Game jams hit close to the mark, challenging a handful of authors to craft their own take on a theme within certain time and often technical constraints. Some problems are that the results are rarely compiled and promoted and that often the incentive to finish and hone the projects is fairly small. Let’s say twenty game artists of various levels spend twenty-four hours to design a game about ice. Three or four of the games might be polished yet empty. Another four or five might be brilliant yet devoid of style or grace. Another three might be a good start, then simply end for lack of development time. And then the rest might involve a square moving against a green background. Game jams are a wonderful exercise. It’s just a shame that they’re rarely more than an exercise.
A Common Voice
What I would like to see is a mainstream editorial construct to arrange bite-sized games around a central conceit, thereby building something like a comprehensive perspective on that conceit. You do get a bit of this with old-fashioned sequels like Simon’s Quest and The Adventure of Link, that take the same basic premise from the original game and then approach it from a different direction. Imagine if every four to six months some publisher were to release a disc with six perspectives from major game developers on a single theme. Let’s say the June 2011 volume is called Sour, and it contains short games by Tetsuya Mizuguchi, Kenji Eno, Peter Molyneux, Cactus, Kenta Cho, and (of all people) Ed Logg. And let’s say it costs, oh, twenty bucks.

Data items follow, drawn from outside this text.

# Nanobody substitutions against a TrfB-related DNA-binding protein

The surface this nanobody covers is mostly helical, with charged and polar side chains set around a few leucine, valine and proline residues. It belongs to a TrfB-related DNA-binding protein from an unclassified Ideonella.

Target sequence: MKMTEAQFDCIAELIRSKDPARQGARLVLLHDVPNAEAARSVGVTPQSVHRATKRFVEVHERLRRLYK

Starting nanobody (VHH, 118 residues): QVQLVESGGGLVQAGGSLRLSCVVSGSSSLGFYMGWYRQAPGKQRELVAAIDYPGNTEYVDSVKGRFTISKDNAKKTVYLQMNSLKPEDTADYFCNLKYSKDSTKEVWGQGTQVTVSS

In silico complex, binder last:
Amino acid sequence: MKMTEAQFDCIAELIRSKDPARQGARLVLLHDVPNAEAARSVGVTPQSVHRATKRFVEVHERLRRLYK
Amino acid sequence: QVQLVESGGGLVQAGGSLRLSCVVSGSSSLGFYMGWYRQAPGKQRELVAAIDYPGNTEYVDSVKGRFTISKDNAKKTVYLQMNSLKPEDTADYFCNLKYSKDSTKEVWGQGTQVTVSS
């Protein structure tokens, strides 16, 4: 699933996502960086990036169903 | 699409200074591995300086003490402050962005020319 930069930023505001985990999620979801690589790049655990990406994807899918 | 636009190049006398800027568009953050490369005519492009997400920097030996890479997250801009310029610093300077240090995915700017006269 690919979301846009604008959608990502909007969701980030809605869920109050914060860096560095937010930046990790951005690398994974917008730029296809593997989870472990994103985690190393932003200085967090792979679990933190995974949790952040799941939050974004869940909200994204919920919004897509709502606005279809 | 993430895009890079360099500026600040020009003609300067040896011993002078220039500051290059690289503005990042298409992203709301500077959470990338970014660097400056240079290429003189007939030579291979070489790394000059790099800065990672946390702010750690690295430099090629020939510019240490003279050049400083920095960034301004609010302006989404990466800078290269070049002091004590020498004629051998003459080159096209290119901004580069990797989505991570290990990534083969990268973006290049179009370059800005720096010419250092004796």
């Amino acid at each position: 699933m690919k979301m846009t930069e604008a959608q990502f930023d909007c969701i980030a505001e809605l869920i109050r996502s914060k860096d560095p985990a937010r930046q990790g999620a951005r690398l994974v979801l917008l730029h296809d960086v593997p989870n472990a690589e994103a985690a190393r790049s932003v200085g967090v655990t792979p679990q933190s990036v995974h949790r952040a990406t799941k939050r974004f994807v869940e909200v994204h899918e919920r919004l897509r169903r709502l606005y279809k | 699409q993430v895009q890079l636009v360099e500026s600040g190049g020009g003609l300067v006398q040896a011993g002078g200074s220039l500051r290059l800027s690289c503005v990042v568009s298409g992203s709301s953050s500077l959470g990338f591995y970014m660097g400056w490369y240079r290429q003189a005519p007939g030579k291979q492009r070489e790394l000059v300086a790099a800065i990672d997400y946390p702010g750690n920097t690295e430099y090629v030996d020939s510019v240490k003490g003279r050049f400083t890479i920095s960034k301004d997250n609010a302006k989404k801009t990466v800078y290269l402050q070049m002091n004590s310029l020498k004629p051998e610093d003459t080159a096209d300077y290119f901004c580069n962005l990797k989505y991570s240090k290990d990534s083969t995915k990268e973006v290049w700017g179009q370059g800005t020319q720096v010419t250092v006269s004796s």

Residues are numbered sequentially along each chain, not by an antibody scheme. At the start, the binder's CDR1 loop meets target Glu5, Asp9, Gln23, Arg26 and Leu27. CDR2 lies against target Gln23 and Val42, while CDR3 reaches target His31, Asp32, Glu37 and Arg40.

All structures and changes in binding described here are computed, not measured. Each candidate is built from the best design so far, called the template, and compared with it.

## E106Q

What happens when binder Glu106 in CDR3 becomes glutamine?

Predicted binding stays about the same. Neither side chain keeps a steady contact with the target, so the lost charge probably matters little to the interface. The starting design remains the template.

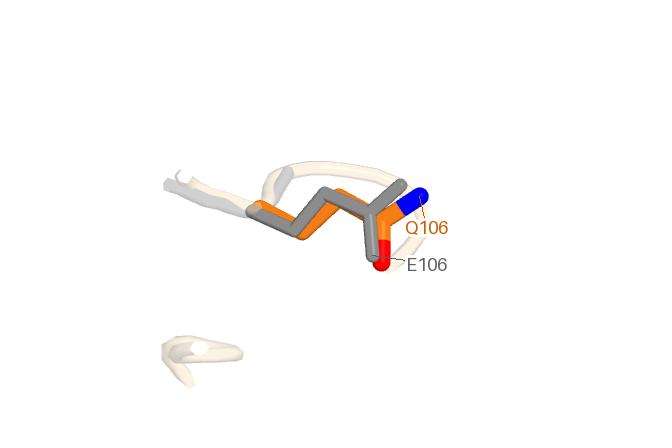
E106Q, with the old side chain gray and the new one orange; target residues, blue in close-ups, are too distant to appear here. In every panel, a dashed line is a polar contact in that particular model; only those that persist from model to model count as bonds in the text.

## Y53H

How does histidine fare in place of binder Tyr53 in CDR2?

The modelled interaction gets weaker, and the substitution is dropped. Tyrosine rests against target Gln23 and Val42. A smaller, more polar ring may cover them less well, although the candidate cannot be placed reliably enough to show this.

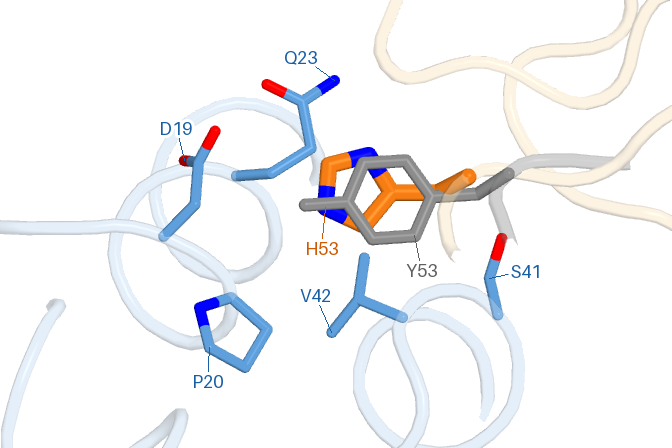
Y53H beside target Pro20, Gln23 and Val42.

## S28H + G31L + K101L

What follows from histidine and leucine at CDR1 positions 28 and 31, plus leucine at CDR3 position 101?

People would buy Sour on the basis of the big-name designers, and thus would be introduced both to the indie designers and the work of an old master. Players would be able to cross reference all the perspectives and see the many different ways that the medium can be used to communicate a simple theme. If there were a certain prestige around this publication — if it were to become the “in” thing for a developer to contribute to, to show that he knew what he was doing or to spread awareness for her work, then it could take off without having to pay the big developers huge fees. Everyone would get perhaps a small flat rate and then a percentage of the royalties.
And then four to six months later, we’d have another volume. Let’s call it Ancient. Then another four to six months, and we’d have Awkward. Maybe their spines would match. Maybe they’d be numbered. For people who came in late, it would be a big deal to collect the back issues and build a complete collection. Eventually your or my favorite designer would have a shot, and we would be forced to take a dip and see what the fuss was about. People would get hooked; word would spread.
This is just an example, but it is exactly what the industry needs. Right now. And after five years of talking about it, I’m still waiting for it to happen.